I found some who study the behavior of perturbations that satisfy the linearized Einstein equations and claim that there is stability when these fluctuations become smaller as time passes (or generally as the system evolves).
My understanding is that one should verify that the lowest eigenvalue of the Hessian around the solution is greater or equal to zero (the Hessian is the matrix of the second functional derivatives around the black hole background). 
This would tell us that there are no possible fluctuations that make the action quadratically smaller than on the solution.
If we don't check this, then taking the fluctuation in the "direction(s)" of the negative eigenvalue(s) we would obtain solutions with an action lower than on the background we are using.
I have not found any proof that the black hole spacetimes I mentioned are stable in this sense, and I was wandering if this proof exist or what are the current best results.
I am interested in particular in asymptotically flat, static black hole spacetimes, but if somebody proved anything with a cosmological constant I appreciate all the same!
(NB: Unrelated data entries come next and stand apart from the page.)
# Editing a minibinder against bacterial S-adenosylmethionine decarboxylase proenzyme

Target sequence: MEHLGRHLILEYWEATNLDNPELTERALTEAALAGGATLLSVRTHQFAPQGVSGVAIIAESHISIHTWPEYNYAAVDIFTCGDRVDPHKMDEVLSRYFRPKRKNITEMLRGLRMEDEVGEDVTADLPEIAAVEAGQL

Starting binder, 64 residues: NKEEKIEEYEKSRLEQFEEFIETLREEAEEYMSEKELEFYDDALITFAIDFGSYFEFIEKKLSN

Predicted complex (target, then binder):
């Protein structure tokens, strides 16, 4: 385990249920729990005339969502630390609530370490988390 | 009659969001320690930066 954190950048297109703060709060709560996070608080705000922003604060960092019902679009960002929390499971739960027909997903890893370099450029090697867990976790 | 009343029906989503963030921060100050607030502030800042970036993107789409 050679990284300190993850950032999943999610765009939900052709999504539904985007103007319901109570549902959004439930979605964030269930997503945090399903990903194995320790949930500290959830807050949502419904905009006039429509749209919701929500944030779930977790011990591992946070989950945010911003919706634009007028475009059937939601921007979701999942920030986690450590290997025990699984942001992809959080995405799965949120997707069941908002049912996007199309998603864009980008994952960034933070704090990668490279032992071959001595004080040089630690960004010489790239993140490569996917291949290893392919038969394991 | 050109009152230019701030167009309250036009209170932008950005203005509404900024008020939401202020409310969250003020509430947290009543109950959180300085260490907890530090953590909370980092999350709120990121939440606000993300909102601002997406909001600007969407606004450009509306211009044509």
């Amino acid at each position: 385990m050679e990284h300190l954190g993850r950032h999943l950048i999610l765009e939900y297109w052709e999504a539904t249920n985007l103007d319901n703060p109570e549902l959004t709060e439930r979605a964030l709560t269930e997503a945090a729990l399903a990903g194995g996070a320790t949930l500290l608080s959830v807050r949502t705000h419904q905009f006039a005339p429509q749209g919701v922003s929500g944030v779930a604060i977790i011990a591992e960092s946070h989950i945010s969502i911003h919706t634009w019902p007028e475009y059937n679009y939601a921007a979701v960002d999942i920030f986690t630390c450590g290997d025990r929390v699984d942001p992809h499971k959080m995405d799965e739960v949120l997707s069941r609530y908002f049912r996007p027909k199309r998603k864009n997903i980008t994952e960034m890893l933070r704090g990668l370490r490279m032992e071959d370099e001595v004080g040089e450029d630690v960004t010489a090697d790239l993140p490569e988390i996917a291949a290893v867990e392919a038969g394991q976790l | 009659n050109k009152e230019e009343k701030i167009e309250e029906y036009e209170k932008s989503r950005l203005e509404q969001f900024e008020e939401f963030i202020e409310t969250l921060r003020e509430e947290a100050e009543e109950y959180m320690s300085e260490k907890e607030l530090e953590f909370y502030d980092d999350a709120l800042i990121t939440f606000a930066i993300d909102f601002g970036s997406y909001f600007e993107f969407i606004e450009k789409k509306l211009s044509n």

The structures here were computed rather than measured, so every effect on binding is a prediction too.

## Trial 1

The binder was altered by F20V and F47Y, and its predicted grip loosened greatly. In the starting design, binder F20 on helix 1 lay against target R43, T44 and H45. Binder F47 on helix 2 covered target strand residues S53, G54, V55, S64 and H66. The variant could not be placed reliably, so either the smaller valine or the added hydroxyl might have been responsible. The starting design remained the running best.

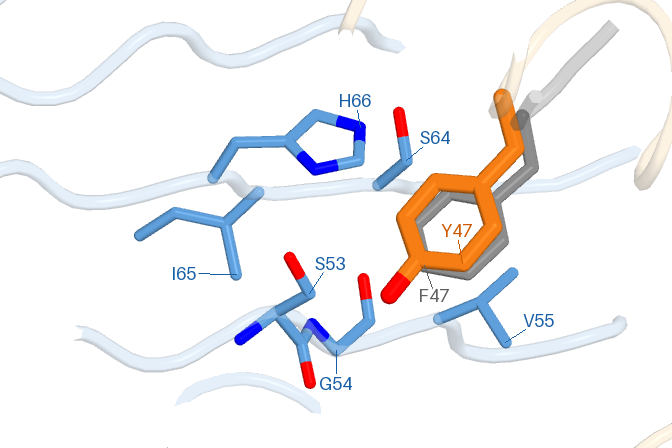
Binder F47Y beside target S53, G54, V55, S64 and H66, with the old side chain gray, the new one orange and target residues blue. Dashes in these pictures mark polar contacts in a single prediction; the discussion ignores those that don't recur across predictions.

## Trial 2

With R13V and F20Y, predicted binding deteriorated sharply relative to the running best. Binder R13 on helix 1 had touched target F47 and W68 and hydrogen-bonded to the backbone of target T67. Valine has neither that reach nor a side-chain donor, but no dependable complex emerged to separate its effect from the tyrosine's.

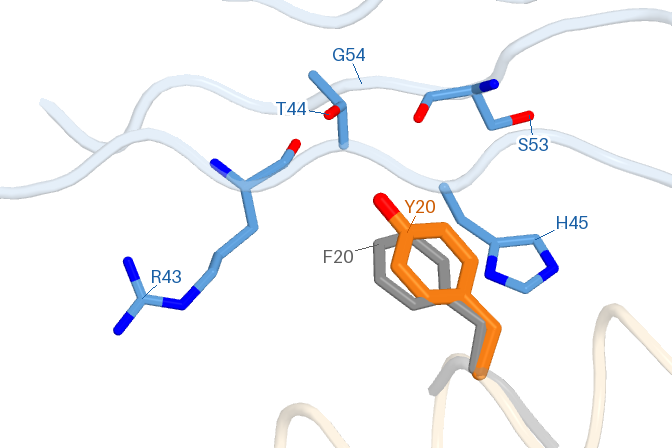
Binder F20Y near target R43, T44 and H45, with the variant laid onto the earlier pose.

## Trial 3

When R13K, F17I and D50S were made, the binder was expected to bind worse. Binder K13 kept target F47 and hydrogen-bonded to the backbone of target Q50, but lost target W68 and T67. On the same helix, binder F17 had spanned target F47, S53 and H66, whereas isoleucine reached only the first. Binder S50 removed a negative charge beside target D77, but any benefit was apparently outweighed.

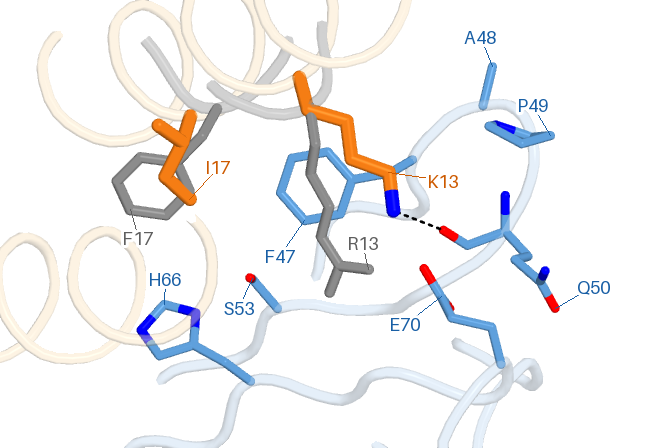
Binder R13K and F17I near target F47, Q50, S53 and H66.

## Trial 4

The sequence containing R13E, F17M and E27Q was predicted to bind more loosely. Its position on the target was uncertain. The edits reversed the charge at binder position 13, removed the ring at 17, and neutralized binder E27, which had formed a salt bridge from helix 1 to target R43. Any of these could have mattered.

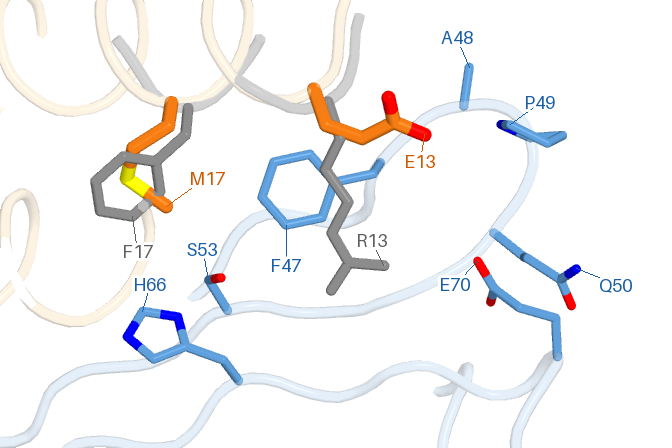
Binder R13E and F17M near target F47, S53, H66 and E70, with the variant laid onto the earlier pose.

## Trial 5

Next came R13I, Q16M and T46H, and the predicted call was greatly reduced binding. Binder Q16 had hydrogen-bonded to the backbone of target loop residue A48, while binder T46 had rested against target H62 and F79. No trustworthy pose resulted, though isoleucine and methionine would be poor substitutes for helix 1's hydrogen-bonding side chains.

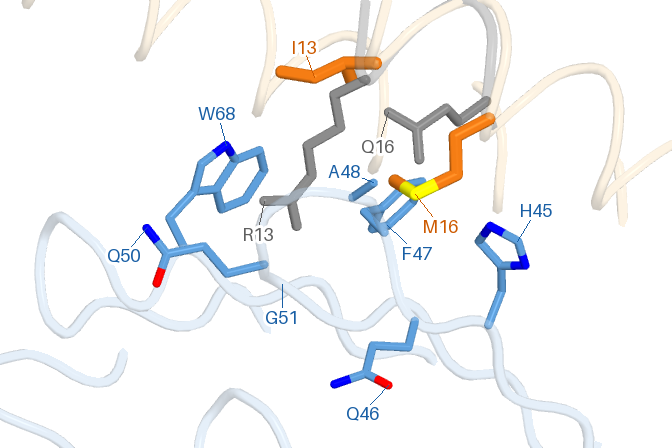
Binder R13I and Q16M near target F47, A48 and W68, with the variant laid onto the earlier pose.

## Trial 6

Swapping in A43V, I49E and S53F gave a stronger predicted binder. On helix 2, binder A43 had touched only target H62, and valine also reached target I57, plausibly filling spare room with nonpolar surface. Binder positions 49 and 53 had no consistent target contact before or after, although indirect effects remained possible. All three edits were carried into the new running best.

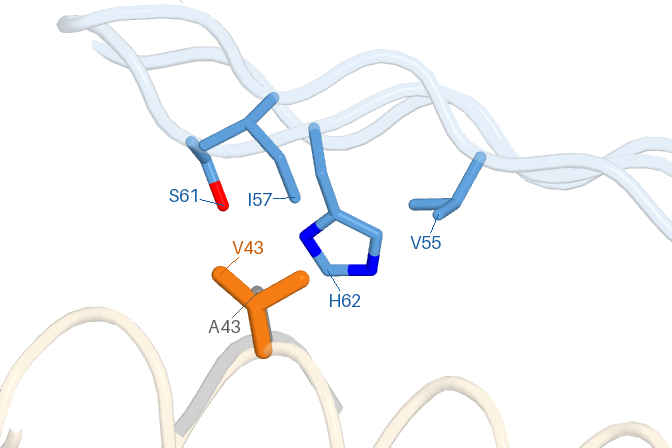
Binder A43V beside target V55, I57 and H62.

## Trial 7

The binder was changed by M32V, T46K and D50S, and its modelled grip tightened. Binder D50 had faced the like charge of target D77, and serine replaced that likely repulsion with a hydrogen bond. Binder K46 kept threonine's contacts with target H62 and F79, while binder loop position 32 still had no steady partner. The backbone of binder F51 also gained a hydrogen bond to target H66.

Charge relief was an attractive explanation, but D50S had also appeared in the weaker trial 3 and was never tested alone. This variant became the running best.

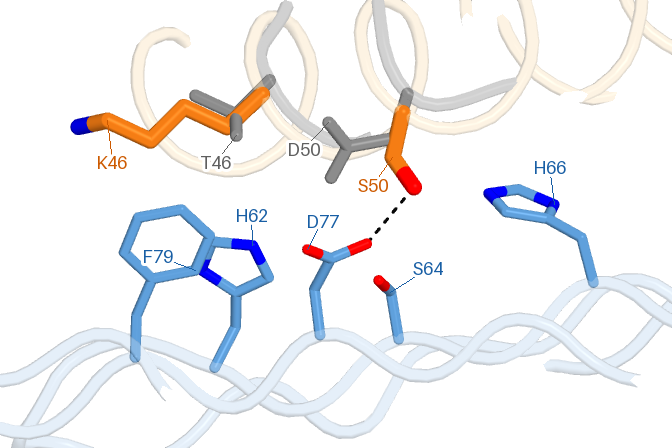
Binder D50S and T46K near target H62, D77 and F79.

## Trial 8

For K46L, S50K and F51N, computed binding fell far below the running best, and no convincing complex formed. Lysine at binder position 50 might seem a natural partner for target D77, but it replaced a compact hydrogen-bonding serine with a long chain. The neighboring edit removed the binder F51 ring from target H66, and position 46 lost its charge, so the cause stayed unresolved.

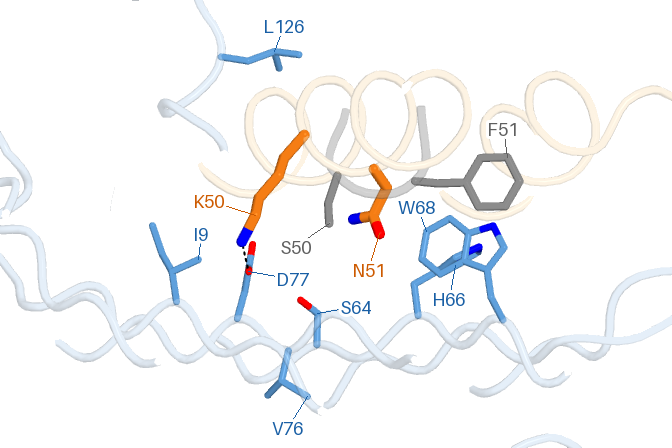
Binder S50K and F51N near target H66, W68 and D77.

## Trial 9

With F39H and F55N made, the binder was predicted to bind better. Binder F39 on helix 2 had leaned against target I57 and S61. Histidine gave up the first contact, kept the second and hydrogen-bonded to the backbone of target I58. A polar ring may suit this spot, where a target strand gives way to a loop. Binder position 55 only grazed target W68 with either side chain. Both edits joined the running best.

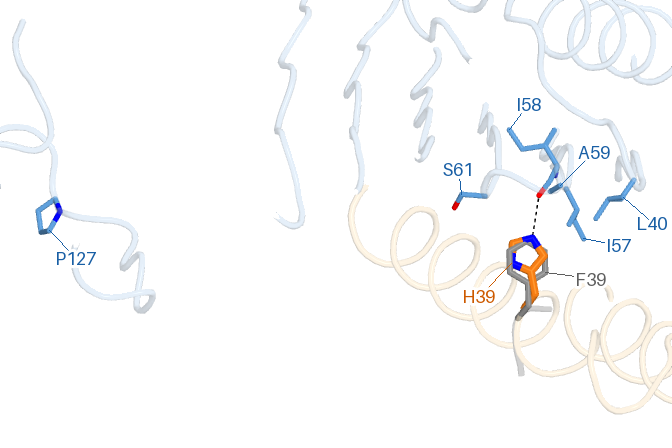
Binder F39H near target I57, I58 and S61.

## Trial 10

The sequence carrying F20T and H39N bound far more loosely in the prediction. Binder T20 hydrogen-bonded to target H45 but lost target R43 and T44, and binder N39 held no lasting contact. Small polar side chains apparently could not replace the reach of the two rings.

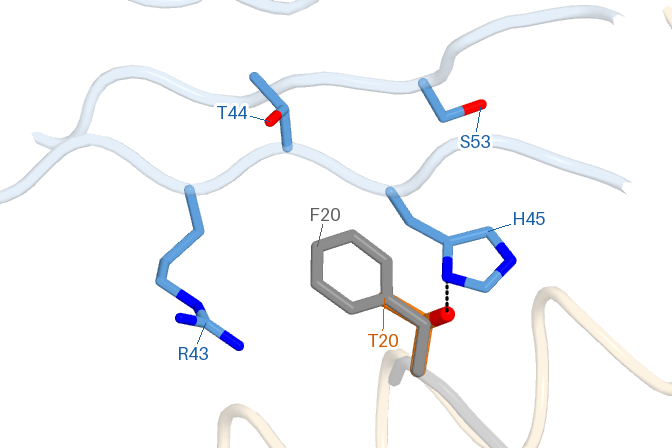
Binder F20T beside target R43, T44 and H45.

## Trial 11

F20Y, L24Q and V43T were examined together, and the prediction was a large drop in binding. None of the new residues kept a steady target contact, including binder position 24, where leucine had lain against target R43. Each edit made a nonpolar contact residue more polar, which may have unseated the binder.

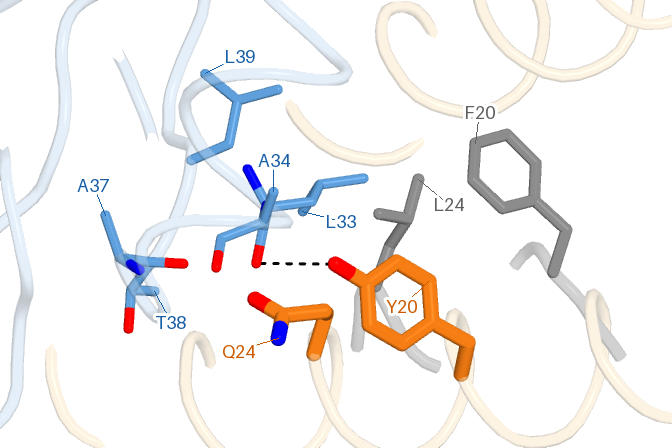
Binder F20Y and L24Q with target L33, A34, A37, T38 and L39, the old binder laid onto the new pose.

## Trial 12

Also if anybody knows of more general results (non necessarily from GR) that could be of help please do tell! (I am thinking to things like a way to show the stronger stability requirement by means of linearized perturbations that satisfy the equations of motion..)
 A: Let me just start with saying that the results on the stability of black holes are not complete yet. The question is whether 1) a black hole is stable with respect to linear perturbations, and 2) whether a black hole is stable to finite (non-linear) perturbations. I am just going to tell you that 2) has very few results concerning mainly the Schwarzschild background and special perturbations (you can also "cheat" by making your background de-Sitter, see Hitz & Vasy, 2016), and it will probably still take a while to obtain a more complete picture (it took decades to prove non-linear stability of even something as simple as the Minkowski background).

However, the answer to question 1) is yes for subextremal black holes, and in the exterior and on the horizon (things get funny at Cauchy horizons and curvature singularities). This is known analytically for Kerr black holes (Whiting 1989) and Reissner-Nordström black holes (Moncrief 1974), this naturally includes the Schwarzschild limit (this special case was investigated way back by Regge & Wheeler 1957). A special case is Kerr-Newman, where perturbations do not have separable equations and the results are thus only numerical (but affirmative, Dias et al. 2015). The method used to show this is mode stability, that is, decomposing the perturbation into (tensorial) spherical harmonics and finding frequency eigenmodes. Every frequency eigenmode generally has a real and an imaginary part, corresponding to the oscillation of the mode and exponential decay/growth. One then shows that physical modes can only decay (physicality is expressed in boundary conditions). A physical perturbation decomposed into eigemodes must thus decay as well.
A lot of concern is also spent on which perturbations and with which properties have convergent decompositions into such modes. Ultimately, many people ditch mode stability but rather analyse the general initial value problem by various quantitative bounds and estimates. This approach unambiguously resolves various issues connected to the global structure of the space-time (throat, white hole, black hole,Cauchy horizon,...), but to me as a physicist seeing the exact black hole space-times only as local-in-space-time approximations of the field, mode stability would be sufficient. So far, this program was finished only for the simpler case of a scalar wave equation on the black hole background (Dafermos et al., 2014).

The perturbations fulfill wave equations on the background and these will have an action formulation which itself can be viewed as a an expansion of the full action in functional space to second order in the perturbations (the linear order term vanishes because the background is a solution of $\delta S = 0$). A variation of this linearized action is proportional to a second functional derivative of the original one times the perturbation and the vanishing of the variation can be written as "$ h \cdot \delta^2\! S/\delta h^2 = 0$". So the solutions correspond to zero-eigenvectors of the Hessian of the action. The fact that this equation is fulfilled while a physical solution is unbounded would require that there are singularities and/or degeneracies in the Hessian as well. I do not know how that relates to your statements about the Hessian in the OP.
Ultimately, I believe having a negative spectrum in the Hessian would not indicate a classical instability, but rather a quantum one, as a semi-classical expansion of the path integral would suggest. In other words, the black hole state would tunnel into another state that would possibly not be reachable by a classical process. I am not aware of an analysis of this type for black holes, and it is not clear to me how should the end state of the tunneling look like.